EXERCISE REQUIREMENTS »
Working from the entries below, give again each line from the first through the one containing "The target sequence", exactly and with nothing else.

(Extracted data entries)
--------

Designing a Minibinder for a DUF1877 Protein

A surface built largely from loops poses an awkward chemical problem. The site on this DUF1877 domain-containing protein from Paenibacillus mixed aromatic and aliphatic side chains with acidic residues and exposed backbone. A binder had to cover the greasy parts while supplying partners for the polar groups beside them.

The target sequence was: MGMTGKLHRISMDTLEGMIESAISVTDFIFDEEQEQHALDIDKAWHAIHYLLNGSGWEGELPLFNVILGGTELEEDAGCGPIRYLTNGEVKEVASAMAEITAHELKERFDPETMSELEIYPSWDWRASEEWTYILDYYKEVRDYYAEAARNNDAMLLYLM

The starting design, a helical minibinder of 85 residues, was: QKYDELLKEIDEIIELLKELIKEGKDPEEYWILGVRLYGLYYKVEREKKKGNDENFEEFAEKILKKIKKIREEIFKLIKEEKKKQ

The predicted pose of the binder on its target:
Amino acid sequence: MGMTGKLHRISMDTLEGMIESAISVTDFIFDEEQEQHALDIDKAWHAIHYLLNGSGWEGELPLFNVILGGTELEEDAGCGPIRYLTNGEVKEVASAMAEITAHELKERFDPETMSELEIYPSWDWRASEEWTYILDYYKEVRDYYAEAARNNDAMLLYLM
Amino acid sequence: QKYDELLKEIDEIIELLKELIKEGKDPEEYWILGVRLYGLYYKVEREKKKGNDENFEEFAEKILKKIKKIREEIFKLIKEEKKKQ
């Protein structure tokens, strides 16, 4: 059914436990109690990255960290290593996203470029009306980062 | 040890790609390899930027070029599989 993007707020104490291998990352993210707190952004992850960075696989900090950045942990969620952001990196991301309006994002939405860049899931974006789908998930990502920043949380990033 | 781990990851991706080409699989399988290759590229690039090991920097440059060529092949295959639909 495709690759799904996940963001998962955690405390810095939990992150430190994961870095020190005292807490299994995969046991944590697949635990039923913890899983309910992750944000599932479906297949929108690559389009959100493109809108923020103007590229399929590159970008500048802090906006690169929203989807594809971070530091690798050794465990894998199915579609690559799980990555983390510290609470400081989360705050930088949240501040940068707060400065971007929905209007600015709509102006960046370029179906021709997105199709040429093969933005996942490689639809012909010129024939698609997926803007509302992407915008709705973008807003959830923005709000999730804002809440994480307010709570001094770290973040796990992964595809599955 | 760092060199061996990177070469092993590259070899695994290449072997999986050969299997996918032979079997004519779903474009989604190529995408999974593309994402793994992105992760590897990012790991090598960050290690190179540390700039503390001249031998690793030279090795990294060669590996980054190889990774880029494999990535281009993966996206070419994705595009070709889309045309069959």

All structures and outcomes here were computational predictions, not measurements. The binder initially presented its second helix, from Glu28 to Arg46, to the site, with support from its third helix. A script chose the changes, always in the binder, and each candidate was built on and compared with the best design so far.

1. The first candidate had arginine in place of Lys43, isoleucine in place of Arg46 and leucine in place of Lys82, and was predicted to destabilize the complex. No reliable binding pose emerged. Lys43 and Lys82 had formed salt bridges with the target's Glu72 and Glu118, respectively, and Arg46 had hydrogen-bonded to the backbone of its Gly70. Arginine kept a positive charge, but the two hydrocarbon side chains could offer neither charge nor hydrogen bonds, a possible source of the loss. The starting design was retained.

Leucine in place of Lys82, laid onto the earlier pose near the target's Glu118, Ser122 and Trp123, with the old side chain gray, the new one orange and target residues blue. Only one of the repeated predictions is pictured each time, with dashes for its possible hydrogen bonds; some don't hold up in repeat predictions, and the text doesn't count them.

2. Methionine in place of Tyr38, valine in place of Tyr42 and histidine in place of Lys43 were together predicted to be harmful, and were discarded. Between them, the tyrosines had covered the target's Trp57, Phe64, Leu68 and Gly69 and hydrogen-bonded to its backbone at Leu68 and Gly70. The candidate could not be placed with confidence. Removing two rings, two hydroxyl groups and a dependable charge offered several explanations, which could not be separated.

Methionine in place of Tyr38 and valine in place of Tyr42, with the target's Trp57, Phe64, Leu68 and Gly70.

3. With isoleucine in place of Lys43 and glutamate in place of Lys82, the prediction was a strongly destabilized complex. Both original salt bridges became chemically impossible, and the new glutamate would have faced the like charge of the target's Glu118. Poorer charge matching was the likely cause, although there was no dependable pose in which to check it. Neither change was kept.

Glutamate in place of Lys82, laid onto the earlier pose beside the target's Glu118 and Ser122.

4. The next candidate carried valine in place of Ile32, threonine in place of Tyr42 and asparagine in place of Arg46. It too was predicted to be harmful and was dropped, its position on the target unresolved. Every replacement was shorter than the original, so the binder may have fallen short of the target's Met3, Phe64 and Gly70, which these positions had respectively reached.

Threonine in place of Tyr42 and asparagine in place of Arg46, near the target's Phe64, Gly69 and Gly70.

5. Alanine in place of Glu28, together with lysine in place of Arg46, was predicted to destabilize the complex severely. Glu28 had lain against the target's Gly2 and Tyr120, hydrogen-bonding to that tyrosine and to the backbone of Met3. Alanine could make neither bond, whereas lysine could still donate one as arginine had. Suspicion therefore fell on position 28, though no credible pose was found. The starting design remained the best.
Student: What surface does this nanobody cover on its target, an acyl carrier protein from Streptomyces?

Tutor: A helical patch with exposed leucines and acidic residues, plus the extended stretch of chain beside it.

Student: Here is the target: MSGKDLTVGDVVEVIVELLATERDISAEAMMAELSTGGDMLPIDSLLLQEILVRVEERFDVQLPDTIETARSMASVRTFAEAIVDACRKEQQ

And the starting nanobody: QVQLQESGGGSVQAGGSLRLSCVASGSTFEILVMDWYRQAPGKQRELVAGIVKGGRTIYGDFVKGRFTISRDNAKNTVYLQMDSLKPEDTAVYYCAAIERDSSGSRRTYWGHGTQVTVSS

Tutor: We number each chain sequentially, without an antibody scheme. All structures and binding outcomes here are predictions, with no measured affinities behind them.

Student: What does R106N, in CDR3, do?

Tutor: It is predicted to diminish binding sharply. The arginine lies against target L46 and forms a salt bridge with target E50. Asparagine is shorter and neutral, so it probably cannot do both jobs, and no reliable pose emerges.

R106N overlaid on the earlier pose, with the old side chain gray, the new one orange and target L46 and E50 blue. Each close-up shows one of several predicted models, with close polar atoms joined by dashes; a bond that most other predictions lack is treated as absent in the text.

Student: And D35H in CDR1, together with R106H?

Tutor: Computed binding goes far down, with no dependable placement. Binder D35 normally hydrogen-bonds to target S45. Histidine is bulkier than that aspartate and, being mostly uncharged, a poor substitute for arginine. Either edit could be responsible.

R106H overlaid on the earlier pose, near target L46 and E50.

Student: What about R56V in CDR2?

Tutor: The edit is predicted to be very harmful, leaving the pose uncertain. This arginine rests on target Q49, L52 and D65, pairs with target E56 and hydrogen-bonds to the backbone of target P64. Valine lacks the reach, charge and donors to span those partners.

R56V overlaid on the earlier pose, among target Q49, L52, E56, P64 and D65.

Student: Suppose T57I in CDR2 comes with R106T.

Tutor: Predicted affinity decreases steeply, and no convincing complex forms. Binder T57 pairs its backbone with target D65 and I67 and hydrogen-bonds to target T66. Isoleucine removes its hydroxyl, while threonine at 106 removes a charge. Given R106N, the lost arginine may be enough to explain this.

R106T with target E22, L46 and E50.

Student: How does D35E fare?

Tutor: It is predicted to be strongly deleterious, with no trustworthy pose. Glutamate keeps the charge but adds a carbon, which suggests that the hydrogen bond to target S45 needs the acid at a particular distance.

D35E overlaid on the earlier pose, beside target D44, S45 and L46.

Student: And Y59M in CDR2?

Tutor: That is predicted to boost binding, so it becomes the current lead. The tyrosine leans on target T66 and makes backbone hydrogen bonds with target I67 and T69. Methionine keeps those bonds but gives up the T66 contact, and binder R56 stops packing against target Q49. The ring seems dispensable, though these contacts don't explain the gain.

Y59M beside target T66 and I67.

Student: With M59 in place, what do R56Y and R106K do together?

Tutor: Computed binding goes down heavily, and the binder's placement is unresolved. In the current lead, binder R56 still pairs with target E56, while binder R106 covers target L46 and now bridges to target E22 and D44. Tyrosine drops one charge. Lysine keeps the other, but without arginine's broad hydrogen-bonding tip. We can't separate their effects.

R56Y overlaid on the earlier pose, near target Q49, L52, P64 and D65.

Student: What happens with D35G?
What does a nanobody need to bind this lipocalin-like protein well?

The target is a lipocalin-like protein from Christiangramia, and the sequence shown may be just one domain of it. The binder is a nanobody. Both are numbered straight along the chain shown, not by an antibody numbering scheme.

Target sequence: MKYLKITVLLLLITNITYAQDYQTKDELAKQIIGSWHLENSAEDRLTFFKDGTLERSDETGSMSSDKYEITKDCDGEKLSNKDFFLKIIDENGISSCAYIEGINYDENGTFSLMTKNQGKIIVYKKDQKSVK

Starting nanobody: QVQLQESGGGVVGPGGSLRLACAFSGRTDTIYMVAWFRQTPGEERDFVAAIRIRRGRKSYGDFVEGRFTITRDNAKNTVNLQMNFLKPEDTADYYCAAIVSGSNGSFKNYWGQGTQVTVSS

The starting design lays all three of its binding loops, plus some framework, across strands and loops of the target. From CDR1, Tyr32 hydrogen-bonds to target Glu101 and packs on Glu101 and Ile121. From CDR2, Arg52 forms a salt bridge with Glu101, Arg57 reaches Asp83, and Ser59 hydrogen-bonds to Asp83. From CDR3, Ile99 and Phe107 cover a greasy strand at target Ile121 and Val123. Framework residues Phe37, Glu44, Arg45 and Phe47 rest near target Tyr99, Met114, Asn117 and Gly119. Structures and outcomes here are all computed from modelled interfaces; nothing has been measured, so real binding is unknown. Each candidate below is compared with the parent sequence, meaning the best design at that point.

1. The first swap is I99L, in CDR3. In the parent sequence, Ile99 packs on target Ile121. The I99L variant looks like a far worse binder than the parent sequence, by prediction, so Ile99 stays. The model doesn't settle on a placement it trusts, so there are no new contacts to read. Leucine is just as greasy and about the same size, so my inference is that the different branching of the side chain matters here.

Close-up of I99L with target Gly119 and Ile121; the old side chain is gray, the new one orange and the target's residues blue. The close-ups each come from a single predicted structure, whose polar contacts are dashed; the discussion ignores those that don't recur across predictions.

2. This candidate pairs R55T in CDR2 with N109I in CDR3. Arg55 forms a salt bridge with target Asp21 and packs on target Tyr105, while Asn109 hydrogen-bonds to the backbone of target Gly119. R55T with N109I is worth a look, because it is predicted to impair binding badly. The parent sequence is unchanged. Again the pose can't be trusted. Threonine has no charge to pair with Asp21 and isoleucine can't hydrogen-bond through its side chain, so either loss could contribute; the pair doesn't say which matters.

--------

EXERCISE ANSWER »
Designing a Minibinder for a DUF1877 Protein

A surface built largely from loops poses an awkward chemical problem. The site on this DUF1877 domain-containing protein from Paenibacillus mixed aromatic and aliphatic side chains with acidic residues and exposed backbone. A binder had to cover the greasy parts while supplying partners for the polar groups beside them.

The target sequence was: MGMTGKLHRISMDTLEGMIESAISVTDFIFDEEQEQHALDIDKAWHAIHYLLNGSGWEGELPLFNVILGGTELEEDAGCGPIRYLTNGEVKEVASAMAEITAHELKERFDPETMSELEIYPSWDWRASEEWTYILDYYKEVRDYYAEAARNNDAMLLYLM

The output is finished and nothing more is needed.